Thursday, February 19, 2015

Intensely Alive

I sort of wish that I could just copy and paste the whole article here, but that feels a bit like cheating. Still, I'm going to post this chunk (rather nearly half, I say), because it is so eloquent and so plainly hits on the way I wish I could feel every day. It's only a shame that it takes facing down death to apparently make people live the way we should be living regardless.

From the article:
"And yet, one line from Hume’s essay strikes me as especially true: “It is difficult,” he wrote, “to be more detached from life than I am at present.”

Over the last few days, I have been able to see my life as from a great altitude, as a sort of landscape, and with a deepening sense of the connection of all its parts. This does not mean I am finished with life.

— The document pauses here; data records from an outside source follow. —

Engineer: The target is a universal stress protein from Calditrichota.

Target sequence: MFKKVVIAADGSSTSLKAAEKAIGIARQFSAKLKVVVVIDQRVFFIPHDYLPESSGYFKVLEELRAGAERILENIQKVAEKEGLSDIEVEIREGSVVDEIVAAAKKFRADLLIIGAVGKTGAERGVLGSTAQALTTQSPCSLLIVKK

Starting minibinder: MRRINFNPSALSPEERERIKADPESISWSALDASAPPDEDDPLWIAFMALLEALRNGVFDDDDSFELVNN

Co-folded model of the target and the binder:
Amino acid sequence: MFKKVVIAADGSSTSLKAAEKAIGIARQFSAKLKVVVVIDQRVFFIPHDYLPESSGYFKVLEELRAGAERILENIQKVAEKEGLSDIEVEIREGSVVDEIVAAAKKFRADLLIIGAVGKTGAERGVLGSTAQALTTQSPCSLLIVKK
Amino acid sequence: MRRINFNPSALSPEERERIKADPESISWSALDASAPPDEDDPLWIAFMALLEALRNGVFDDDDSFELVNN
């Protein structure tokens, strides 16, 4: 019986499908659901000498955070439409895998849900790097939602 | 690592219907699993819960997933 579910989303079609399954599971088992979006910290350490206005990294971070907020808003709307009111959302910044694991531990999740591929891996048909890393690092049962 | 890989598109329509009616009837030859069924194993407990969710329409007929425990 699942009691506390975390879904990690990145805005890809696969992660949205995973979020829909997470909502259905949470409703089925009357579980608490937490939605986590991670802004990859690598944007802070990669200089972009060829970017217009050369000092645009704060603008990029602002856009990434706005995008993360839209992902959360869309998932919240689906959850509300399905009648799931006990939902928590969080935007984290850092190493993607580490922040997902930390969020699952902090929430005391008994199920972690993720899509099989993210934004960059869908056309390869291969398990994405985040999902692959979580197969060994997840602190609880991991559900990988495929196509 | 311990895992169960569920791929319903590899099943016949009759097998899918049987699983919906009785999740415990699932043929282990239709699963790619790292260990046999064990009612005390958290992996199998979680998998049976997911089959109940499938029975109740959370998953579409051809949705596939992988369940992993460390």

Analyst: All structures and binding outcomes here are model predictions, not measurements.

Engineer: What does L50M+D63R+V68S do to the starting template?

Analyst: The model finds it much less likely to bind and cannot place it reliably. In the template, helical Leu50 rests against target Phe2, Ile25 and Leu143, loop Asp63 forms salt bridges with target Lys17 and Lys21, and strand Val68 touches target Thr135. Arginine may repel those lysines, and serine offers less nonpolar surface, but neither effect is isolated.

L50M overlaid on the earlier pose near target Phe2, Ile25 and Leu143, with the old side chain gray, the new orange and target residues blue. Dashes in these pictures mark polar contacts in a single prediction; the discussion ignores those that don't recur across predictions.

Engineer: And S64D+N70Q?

On the contrary, I feel intensely alive, and I want and hope in the time that remains to deepen my friendships, to say farewell to those I love, to write more, to travel if I have the strength, to achieve new levels of understanding and insight.This will involve audacity, clarity and plain speaking; trying to straighten my accounts with the world. But there will be time, too, for some fun (and even some silliness, as well).
I feel a sudden clear focus and perspective. There is no time for anything inessential. I must focus on myself, my work and my friends. I shall no longer look at “NewsHour” every night. I shall no longer pay any attention to politics or arguments about global warming.
This is not indifference but detachment — I still care deeply about the Middle East, about global warming, about growing inequality, but these are no longer my business; they belong to the future. I rejoice when I meet gifted young people — even the one who biopsied and diagnosed my metastases. I feel the future is in good hands.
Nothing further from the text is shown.